General Purpose and I/O flavors use faster solid state
drives (SSD). I/O flavors also have secondary data disks, which are not captured during an imaging operation. For more information about data disk imaging limitations, see the article Create an image of a server and restore a server from a saved image.

You can back up the data on your data disk or disks by leveraging either
Rackspace Cloud Backup or Rackspace Cloud Block Storage which
can used to increase the storage capacity of your server, if
needed. For a comparison of the two data disk backup options, see Best Practices for Backing Up Your Data: Cloud Block Storage versus Cloud Backup.

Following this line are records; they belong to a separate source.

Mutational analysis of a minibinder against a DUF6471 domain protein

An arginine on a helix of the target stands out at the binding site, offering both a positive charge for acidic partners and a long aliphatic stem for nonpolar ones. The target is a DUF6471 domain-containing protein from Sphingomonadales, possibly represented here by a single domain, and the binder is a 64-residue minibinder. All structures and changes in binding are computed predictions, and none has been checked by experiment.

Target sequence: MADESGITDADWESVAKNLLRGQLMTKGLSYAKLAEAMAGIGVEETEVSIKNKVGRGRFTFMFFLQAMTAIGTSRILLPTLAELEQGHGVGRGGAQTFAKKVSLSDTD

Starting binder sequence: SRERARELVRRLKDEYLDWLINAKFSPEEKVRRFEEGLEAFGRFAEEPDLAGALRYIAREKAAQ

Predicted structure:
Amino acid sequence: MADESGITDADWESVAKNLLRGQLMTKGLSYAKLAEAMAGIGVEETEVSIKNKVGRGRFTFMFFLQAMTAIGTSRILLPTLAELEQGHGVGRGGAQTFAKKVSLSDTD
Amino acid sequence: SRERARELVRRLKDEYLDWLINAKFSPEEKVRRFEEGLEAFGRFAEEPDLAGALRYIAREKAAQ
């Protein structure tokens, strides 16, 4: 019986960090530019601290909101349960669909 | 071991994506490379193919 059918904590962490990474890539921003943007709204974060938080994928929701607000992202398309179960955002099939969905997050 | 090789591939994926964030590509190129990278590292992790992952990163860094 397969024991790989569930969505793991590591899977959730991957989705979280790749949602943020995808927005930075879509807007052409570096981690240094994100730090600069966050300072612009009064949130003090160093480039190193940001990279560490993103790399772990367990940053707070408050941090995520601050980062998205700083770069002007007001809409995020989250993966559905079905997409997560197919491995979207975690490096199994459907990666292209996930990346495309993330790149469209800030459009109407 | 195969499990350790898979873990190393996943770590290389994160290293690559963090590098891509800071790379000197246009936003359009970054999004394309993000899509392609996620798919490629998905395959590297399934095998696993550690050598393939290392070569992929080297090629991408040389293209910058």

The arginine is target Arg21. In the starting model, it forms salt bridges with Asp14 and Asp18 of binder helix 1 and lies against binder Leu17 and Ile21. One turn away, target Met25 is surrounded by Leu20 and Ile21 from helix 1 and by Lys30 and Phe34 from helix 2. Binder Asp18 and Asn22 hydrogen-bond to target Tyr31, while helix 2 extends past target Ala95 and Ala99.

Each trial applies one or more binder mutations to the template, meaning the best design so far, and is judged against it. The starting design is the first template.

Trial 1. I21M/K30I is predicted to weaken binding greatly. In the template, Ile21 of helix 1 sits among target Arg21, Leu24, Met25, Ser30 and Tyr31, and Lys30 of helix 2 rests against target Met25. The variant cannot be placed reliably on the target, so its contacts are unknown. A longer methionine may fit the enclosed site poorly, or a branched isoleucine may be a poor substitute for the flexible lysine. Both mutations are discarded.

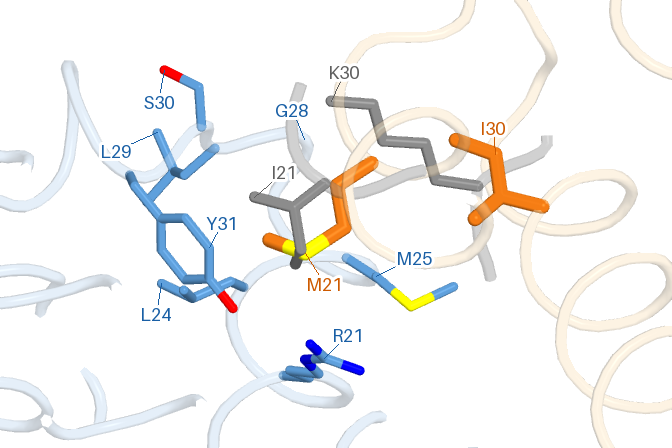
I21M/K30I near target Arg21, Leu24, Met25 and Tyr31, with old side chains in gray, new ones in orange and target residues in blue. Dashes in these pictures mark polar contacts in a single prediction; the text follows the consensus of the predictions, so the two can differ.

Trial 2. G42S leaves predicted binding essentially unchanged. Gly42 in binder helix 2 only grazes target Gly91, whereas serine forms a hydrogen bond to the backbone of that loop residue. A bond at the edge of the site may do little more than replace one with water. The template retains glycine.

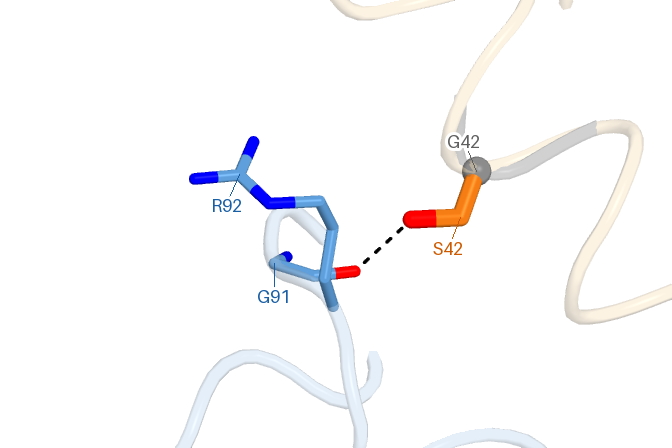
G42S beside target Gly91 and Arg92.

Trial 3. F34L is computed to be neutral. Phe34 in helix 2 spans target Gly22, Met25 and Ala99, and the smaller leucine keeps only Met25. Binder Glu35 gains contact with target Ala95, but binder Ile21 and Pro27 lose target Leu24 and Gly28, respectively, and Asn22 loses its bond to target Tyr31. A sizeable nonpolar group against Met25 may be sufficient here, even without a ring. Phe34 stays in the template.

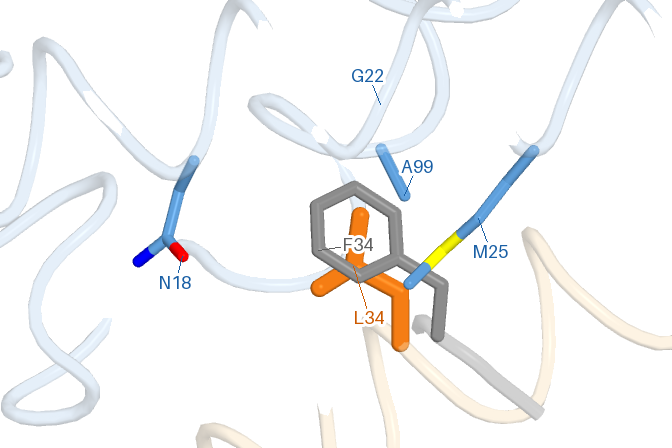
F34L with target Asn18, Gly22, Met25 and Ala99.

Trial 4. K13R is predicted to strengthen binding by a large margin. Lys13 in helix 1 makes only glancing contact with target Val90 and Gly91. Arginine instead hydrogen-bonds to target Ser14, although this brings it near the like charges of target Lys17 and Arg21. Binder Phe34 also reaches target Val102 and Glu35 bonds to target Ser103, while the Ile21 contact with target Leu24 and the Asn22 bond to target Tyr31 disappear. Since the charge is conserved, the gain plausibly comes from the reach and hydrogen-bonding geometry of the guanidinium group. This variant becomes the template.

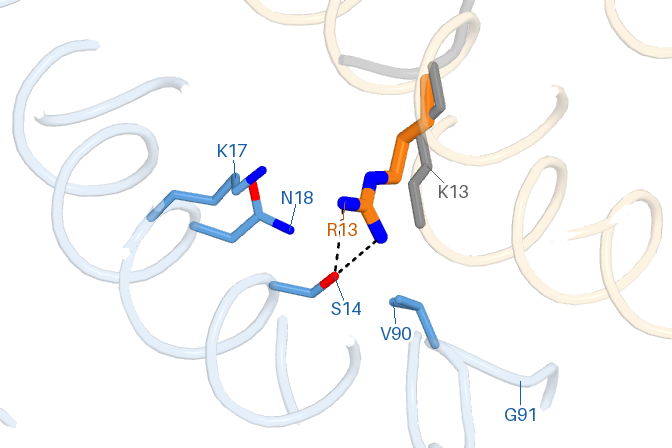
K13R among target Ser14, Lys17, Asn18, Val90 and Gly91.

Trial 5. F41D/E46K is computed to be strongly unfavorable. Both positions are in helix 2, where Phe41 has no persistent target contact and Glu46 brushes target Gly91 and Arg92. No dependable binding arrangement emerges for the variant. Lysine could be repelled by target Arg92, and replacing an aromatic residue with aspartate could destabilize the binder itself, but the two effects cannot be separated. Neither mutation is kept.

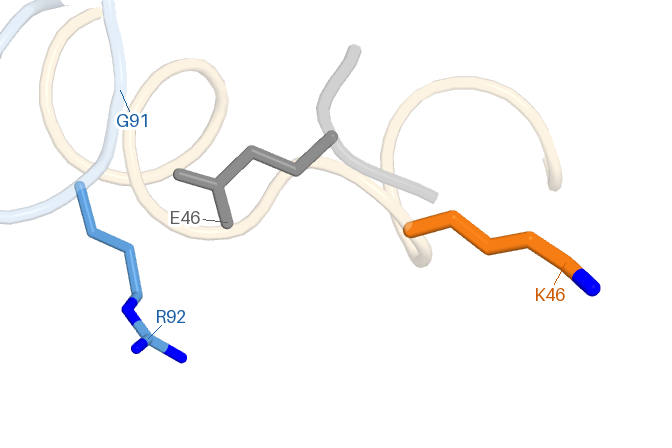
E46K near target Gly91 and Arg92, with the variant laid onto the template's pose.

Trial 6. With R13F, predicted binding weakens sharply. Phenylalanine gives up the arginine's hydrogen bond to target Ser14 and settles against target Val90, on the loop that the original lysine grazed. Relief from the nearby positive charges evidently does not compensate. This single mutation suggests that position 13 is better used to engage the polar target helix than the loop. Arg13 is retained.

Faster server provisioning

The following features noticeably reduce the time to provision General
Purpose and work-optimized servers:

  • Dedicated 10-gigabit Ethernet (10 GigE) for networking on the host
    computer
  • SSDs
  • No requirement to format the entire disk (system disk only) when
    building your servers

Higher memory capacity

General purpose and work-optimized flavors feature a maximum of 240 GB RAM per server, as compated to only 30 GB in the Standard
server class.

Compute

General Purpose and work-optimized flavors provide more processing
power: up to 32 vCPUs or virtual cores, compared to a maximum 8 vCPUs on
the largest-size server in the Standard server class. For information,
see Work-optimized server types.

Faster networking

General Purpose and work-optimized servers provide more network
bandwidth: 40 GigE to each host server, the
physical machine that houses your virtual server. Each host server
gets 20 GigE for management and Cloud Block Storage, and 20 GigE for the
server's public network, ServiceNet, and network traffic. This bandwidth
dramatically improves the interoperability of servers with complementary
services such as Cloud Block Storage over the Standard server class.

Higher maximum IOPS

Separating the operating system from the data provides higher maximum
input/output operations per second (IOPS). For example, a 1 GB General
Purpose server with 20 GB of system disk and no data disk can process
about 20k IOPS. A 120 GB I/O-optimized server with a 40 GB system disk
and 1200 (or 4x300) GB data disks can perform about 80k IOPS. Compare
this with the Standard server class for Cloud Servers, which can process
approximately only 2k IOPS.

Resizing

Standard servers can resize up or down, but General Purpose servers can resize only up, and work-optimized servers
cannot dynamically resize at all.

Along with the rest of the OpenStack community, Rackspace is reducing
support for this feature because it does not align with the
industry-standard method of scaling. Rather than resize one server for
vertical scaling, we instead recommend employing horizontal
scaling
, adding or removing the number of servers managed by a load
balancer to manage your available resources to suit your needs.

For information about reducing the size of your General Purpose server
or changing the size of your work-optimized server, see Upgrading resources for General Purpose or I/O optimized Cloud Servers.

(I/O flavors only) Preparing the data disk for use

Because I/O-optimized servers have a separate system disk and data disk, you must prepare your data disk by formatting and
mounting it to your server before you can use it. Follow the
instructions in these articles to prepare your data disk for use:

No 512 MB RAM servers

The 512 MB RAM cloud server is not available for General Purpose and
work-optimized flavors. For a server that uses shared CPU and networking
resources, maintaining the bursting capabilites of the 512 MB size places too much stress on
the host, and could potentially negatively impact other servers on the host computer.